身体里的痛楚还在,那种被填满后的痕迹,依然像是一层薄膜,包裹着你的心。你知道,明日之后,你会住进那座新的宅子。那里会有侍女,会有规矩,会有无尽的等待。
而他,会在那座宅子的书房里,继续写他的信,继续做他的官,继续他的“情深不寿”。
但你知道,在这个瞬间,在这个离别的清晨,在这个充满尘土的车窗外,你们依然是真实的。
你伸出手,摸向自己的脸颊,那里有些湿润。
车行渐远,你仿佛听到身后那扇门关合的声音,像是某种仪式的终结。
“三日后……”你喃喃自语,“赴京。”
这不再是一封写给别人的信,这是写给未来的判词。
车帘微微晃动,透过缝隙,你看到路边的柳树已经发芽了。
那是春天的信号,也是新生的开始。
你知道,这漫长的旅途,才刚刚开始。而你不再是那个掖庭里的过客,你是那个愿意为了片刻温存,赌上余生的人。

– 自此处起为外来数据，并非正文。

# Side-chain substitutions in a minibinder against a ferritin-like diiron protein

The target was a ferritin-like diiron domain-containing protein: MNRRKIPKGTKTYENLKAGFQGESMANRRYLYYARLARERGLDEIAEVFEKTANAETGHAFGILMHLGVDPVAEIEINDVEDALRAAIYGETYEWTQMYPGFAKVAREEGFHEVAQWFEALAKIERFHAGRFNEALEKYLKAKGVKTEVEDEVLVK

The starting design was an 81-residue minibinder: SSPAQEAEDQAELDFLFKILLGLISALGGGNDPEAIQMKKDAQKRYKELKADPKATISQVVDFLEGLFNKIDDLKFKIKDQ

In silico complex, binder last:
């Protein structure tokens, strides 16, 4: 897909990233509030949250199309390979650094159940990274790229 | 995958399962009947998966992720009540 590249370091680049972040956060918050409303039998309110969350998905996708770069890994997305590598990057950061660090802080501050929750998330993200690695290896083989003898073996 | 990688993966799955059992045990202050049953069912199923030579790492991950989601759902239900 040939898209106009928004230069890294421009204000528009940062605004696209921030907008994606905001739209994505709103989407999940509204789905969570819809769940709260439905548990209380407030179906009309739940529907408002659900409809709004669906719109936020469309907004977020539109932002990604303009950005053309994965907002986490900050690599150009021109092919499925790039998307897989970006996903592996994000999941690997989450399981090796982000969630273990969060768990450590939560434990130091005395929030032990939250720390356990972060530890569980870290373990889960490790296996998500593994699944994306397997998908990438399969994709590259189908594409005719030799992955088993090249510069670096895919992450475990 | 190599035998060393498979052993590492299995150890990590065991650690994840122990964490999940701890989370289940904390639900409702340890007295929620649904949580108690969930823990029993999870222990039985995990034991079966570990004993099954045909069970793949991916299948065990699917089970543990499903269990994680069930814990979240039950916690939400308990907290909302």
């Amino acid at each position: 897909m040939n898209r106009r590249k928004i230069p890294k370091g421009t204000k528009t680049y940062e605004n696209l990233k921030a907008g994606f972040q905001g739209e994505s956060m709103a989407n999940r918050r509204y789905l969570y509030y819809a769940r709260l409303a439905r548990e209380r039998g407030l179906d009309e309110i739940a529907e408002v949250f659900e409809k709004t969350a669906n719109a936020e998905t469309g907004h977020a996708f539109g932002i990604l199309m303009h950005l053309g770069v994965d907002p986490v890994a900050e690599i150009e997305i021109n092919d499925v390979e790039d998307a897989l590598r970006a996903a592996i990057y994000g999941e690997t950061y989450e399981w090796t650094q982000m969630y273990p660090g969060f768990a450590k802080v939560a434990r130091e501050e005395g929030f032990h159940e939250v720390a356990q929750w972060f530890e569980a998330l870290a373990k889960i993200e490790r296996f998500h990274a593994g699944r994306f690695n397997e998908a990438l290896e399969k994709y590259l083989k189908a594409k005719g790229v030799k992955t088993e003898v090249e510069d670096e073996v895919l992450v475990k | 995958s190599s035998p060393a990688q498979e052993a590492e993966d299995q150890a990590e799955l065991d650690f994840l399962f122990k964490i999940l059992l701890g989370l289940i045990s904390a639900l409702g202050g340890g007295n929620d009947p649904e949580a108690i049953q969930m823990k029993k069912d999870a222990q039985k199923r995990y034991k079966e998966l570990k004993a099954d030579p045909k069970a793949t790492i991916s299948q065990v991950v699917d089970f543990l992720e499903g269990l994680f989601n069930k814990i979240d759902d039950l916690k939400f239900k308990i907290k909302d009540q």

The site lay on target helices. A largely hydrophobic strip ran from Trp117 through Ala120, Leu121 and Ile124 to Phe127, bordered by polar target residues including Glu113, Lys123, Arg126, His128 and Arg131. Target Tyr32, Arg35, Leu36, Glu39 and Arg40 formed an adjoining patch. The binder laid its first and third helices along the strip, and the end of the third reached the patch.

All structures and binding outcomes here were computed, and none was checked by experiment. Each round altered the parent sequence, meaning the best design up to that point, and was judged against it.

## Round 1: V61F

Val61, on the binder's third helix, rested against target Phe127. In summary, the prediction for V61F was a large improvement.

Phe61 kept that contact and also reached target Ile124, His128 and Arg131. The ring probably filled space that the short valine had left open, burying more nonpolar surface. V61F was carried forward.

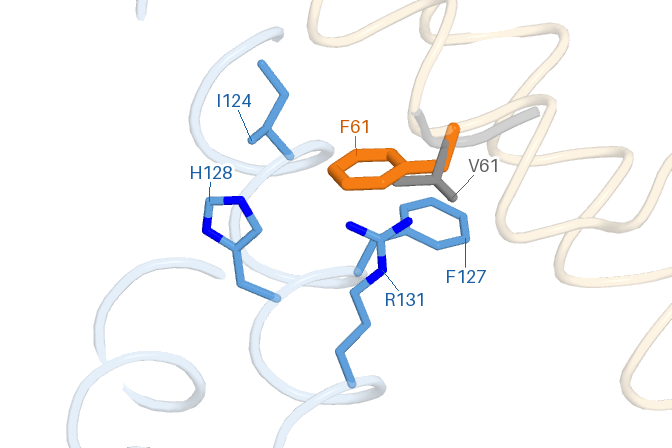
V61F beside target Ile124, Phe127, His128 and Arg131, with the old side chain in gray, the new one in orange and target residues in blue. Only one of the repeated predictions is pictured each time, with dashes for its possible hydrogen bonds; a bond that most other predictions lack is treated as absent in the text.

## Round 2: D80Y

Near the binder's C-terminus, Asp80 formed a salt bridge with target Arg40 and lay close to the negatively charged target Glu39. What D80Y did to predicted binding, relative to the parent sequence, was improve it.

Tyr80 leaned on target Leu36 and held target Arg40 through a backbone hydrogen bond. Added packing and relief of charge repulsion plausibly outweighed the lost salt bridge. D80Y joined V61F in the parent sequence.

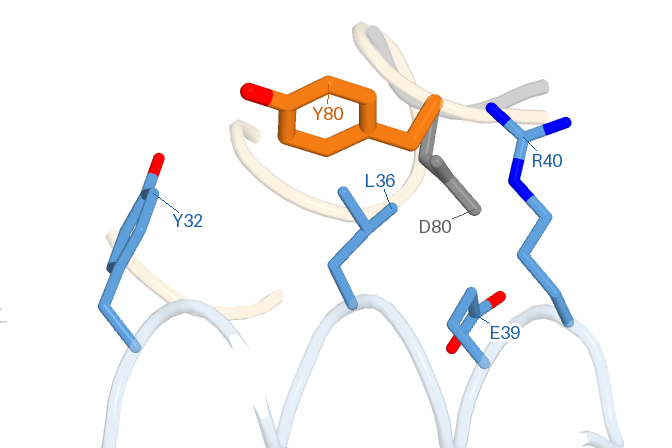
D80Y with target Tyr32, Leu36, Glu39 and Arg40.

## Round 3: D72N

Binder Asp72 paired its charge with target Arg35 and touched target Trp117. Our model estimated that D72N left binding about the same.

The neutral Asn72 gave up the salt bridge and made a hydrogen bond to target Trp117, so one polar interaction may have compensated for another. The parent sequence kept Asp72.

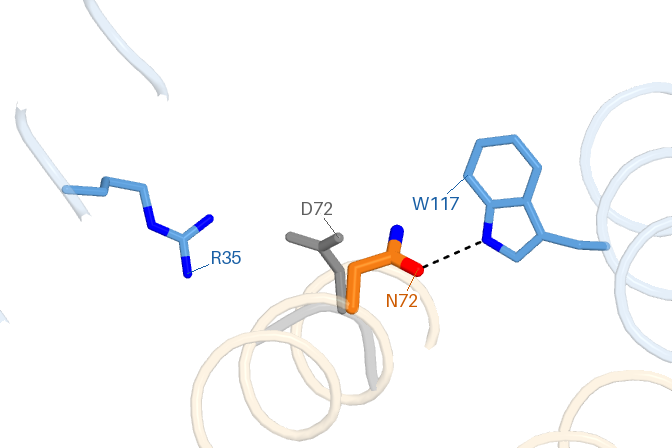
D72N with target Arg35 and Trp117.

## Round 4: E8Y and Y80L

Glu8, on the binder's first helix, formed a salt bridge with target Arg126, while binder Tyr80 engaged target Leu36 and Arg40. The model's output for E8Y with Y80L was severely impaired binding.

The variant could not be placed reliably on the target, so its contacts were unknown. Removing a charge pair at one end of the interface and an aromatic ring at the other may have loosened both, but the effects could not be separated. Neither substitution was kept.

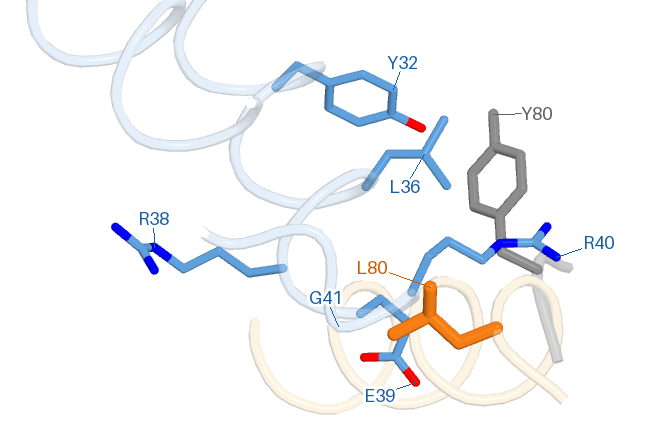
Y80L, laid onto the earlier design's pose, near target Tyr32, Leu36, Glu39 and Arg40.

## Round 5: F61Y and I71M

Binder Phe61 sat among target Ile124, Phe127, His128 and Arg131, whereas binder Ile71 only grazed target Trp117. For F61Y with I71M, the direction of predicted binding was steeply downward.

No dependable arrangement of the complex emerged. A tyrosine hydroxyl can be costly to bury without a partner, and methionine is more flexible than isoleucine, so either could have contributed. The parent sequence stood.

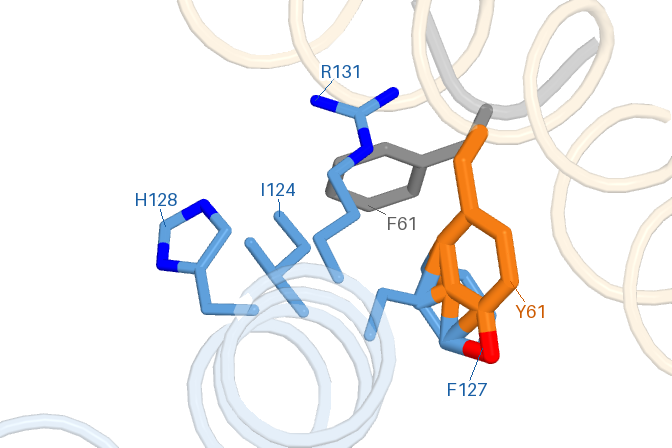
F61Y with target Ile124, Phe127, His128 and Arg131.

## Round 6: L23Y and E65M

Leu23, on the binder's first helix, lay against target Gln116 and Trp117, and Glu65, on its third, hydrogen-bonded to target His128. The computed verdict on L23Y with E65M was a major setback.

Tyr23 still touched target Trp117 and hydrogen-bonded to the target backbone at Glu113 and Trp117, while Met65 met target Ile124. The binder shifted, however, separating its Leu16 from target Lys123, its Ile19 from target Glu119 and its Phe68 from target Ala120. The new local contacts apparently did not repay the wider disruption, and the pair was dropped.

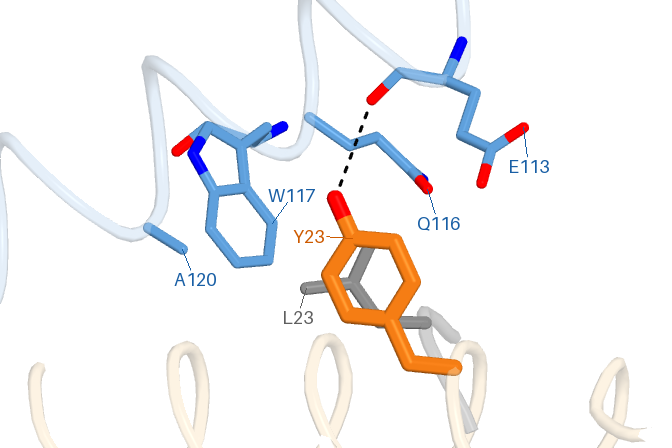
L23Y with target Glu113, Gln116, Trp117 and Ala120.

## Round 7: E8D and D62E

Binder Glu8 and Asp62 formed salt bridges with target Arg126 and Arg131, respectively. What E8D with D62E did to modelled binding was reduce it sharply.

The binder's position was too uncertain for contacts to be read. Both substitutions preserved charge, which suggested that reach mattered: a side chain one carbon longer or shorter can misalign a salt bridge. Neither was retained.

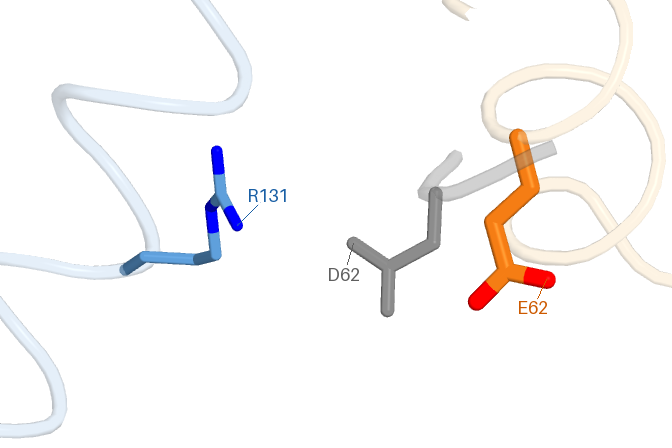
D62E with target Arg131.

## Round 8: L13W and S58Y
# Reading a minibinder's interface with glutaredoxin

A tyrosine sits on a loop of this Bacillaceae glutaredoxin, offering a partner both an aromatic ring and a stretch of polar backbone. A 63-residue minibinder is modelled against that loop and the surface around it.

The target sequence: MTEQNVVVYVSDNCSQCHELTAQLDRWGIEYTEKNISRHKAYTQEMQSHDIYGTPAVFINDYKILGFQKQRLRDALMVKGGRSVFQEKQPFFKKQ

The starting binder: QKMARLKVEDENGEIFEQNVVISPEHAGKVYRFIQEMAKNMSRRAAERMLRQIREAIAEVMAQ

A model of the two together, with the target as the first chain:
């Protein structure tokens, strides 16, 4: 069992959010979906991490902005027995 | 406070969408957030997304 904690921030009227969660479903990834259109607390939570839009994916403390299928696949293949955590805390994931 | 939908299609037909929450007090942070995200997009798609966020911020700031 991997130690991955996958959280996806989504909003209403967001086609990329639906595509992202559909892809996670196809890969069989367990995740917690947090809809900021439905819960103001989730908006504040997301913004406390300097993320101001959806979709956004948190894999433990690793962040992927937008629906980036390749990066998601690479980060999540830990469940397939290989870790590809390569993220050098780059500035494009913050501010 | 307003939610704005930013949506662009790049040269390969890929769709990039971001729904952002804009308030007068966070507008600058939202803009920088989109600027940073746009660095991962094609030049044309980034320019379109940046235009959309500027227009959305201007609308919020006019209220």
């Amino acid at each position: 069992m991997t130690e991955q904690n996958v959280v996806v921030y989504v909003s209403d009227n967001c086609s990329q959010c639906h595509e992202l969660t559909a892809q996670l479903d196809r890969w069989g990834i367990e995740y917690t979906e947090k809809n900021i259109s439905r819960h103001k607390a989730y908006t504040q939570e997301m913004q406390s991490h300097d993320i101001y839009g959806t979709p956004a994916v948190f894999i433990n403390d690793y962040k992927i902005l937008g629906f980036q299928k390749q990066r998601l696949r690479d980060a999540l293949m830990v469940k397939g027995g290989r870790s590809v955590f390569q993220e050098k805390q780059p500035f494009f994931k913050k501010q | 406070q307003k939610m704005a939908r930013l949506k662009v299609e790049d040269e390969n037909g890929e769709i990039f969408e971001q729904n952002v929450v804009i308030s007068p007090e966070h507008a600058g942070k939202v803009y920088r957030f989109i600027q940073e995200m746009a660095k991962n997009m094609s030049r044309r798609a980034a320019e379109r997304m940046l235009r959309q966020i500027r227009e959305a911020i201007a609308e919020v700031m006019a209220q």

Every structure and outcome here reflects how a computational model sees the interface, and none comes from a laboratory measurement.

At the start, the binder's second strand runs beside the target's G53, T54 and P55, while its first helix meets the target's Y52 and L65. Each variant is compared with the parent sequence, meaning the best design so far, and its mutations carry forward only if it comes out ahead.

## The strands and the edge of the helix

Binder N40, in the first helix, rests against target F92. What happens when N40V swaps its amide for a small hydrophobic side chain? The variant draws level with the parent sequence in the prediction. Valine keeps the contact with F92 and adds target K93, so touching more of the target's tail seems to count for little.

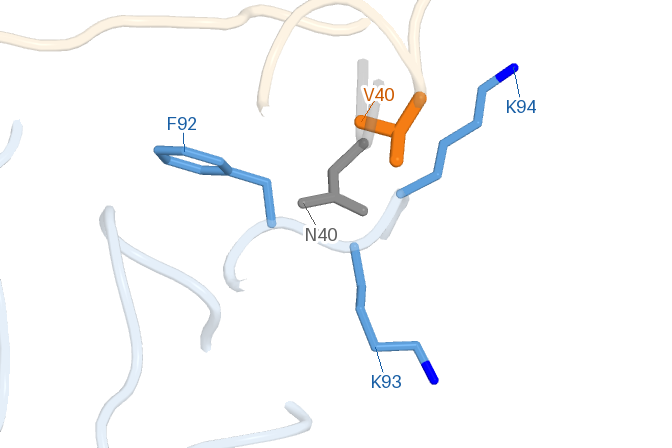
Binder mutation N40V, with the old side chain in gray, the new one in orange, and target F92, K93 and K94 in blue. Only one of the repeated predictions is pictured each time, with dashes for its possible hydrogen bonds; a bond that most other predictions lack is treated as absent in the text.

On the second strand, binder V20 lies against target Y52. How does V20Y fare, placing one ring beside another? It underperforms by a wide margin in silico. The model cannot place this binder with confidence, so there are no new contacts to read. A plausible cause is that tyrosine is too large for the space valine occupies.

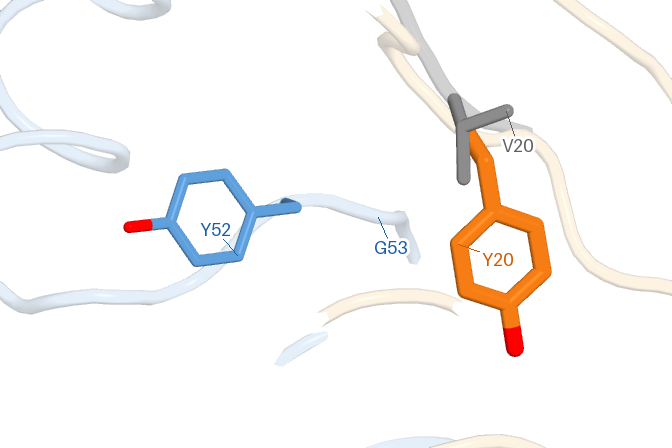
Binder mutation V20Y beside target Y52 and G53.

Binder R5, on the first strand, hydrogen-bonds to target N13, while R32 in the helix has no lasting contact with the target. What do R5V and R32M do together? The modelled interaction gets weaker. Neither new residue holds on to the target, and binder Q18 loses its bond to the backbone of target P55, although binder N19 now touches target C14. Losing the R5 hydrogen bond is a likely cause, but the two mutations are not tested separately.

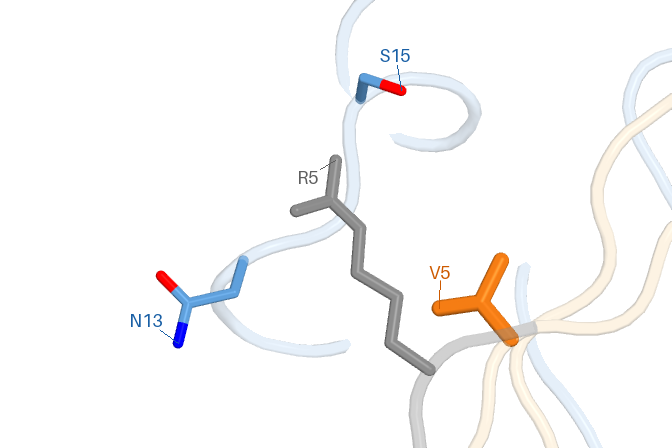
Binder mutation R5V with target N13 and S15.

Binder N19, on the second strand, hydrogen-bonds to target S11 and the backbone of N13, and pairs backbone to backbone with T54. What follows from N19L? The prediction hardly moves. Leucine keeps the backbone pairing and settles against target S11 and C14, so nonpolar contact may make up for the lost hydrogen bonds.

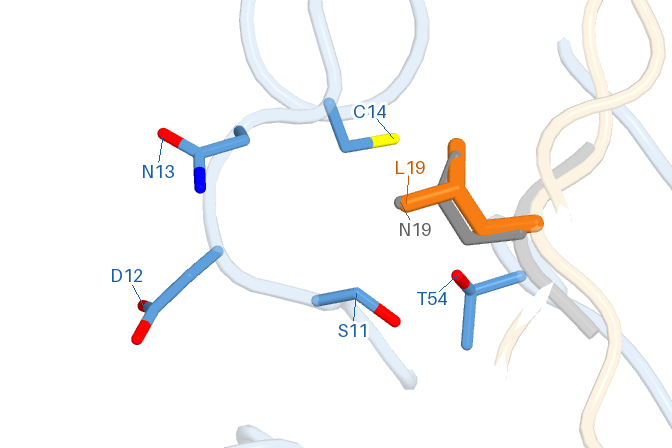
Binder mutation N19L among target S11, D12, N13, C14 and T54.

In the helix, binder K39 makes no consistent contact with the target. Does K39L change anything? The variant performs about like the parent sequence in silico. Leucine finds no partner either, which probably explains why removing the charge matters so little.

祝昀霆的马蹄声远远传来,像是某种回音,敲击在你的耳膜上。
你闭上眼,嘴角微微上扬。
这一次,你不是为了被填满,你是为了去填满他。
马车继续在平坦的官道上行驶,车轮碾过碎石,发出细微的声响。你听着这声音,像是听着自己心跳的节奏。
这声音越来越慢,越来越平稳。
直到最后,只剩下一种单调而重复的韵律,像是某种古老的咒语,将你带向一个未知的、充满未知的明天。
你不再去想那本线的书,也不再想那封信。你只记得昨晚那种痛,那种痛里藏着爱,藏着恨,藏着活着的实感。
那是唯一的真实。
窗外,日头越来越高。
你伸出手,透过窗帘的缝隙,触碰到了第一缕真正的阳光。